| What is needed |
Look through the entries and count each line that includes the string "DVQLVESGGGLVQPGGSLRLSCAASGFTFSDYSLGWFRQAPGKEREFIGAIGPISGATYYAVSEKGRFTISRDNSKNTLYLQMNSLRPEDTAVYYCAAARIFFGTANENNYDYWGQGTLVTVSS". Reply with the number alone.

/---

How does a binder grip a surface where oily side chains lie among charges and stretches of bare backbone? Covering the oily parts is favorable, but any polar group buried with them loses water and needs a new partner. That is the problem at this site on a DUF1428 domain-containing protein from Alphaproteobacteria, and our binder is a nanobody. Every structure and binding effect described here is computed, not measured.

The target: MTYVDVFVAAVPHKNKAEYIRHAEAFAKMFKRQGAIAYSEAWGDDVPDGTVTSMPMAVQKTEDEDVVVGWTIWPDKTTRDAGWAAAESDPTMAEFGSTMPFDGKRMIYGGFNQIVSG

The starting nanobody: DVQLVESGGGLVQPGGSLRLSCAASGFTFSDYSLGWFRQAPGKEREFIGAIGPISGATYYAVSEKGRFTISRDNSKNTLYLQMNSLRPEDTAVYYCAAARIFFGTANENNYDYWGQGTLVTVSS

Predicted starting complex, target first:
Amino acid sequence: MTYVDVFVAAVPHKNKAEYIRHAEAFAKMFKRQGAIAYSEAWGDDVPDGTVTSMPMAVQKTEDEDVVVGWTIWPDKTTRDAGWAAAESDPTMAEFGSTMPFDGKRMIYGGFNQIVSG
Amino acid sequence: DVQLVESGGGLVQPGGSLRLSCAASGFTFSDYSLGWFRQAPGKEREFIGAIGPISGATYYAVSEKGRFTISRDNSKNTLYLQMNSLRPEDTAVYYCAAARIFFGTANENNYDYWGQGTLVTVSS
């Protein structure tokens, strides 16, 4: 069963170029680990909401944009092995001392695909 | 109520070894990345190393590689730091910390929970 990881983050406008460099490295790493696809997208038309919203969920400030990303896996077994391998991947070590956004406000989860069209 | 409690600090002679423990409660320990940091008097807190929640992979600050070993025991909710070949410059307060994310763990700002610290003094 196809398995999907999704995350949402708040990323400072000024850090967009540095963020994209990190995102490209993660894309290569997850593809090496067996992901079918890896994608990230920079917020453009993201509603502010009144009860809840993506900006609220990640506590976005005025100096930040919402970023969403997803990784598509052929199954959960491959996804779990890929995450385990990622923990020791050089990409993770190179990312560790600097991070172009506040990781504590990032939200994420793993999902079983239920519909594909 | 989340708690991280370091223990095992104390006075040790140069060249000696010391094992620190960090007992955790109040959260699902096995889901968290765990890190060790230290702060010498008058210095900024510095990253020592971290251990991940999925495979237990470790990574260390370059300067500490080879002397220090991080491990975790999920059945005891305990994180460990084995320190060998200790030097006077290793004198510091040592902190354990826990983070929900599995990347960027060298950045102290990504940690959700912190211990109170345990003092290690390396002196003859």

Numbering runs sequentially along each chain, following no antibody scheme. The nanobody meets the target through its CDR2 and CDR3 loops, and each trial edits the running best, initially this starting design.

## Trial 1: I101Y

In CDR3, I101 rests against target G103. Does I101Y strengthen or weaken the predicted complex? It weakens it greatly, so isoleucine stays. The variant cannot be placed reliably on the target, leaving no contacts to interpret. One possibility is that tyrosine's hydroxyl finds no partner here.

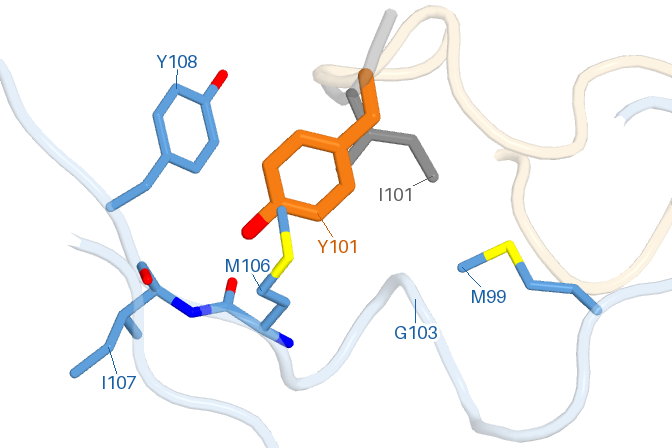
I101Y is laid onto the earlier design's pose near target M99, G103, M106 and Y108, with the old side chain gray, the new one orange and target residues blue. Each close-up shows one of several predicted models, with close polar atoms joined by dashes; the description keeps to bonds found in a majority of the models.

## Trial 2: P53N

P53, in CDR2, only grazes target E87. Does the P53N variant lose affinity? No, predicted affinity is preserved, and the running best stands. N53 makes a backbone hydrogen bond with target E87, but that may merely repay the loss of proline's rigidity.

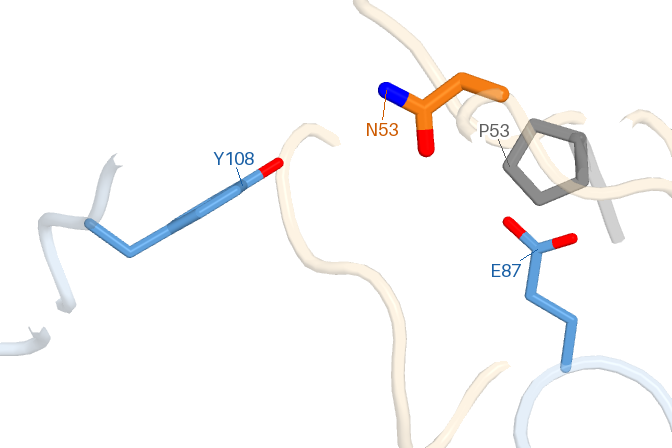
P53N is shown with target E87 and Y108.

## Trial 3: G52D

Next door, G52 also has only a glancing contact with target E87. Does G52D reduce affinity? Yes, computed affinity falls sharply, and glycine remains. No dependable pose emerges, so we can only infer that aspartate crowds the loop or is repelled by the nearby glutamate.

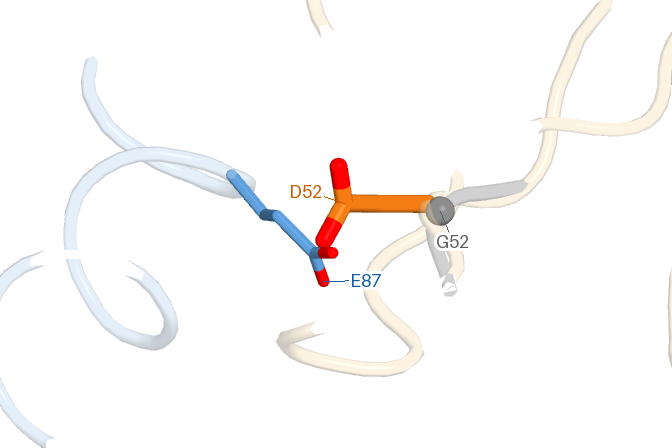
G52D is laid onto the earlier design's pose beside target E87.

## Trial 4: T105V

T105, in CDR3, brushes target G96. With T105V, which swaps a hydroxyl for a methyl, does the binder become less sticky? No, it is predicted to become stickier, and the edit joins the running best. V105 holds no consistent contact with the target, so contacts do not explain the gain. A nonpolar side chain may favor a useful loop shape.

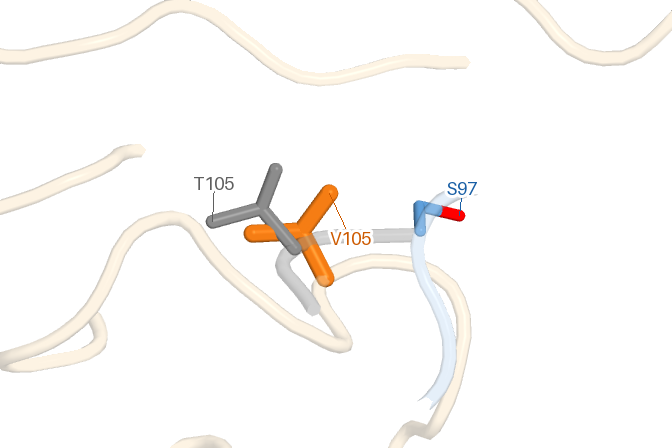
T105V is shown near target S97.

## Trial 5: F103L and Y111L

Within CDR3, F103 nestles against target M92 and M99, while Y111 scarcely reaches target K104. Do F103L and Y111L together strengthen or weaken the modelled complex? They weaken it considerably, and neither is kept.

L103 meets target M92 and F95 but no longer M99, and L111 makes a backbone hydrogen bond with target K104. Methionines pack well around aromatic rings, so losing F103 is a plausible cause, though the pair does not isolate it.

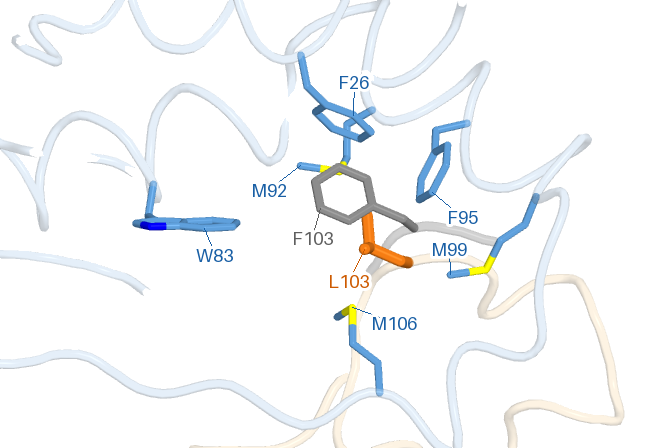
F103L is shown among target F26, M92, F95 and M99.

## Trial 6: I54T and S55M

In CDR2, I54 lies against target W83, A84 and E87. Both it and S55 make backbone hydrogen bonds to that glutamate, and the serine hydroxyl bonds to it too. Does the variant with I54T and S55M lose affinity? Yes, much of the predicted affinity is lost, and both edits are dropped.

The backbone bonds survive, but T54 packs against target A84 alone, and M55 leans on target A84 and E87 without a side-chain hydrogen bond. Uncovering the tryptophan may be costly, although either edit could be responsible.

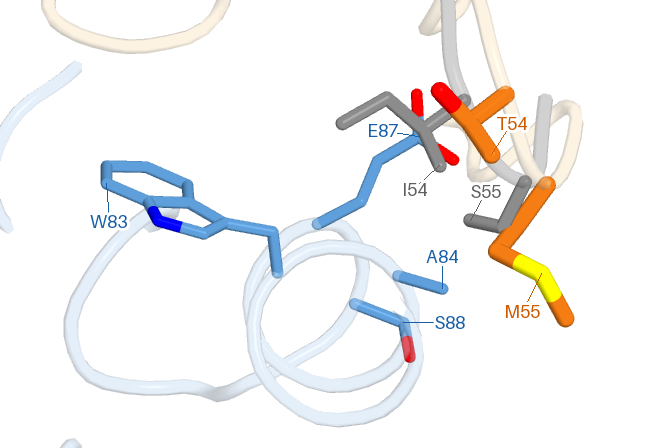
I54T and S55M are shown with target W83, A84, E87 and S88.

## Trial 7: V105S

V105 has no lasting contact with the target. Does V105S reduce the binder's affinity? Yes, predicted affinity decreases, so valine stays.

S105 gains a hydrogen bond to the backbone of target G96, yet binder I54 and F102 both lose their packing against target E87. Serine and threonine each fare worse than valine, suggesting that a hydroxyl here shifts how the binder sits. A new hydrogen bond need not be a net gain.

\---

| Answer area |
2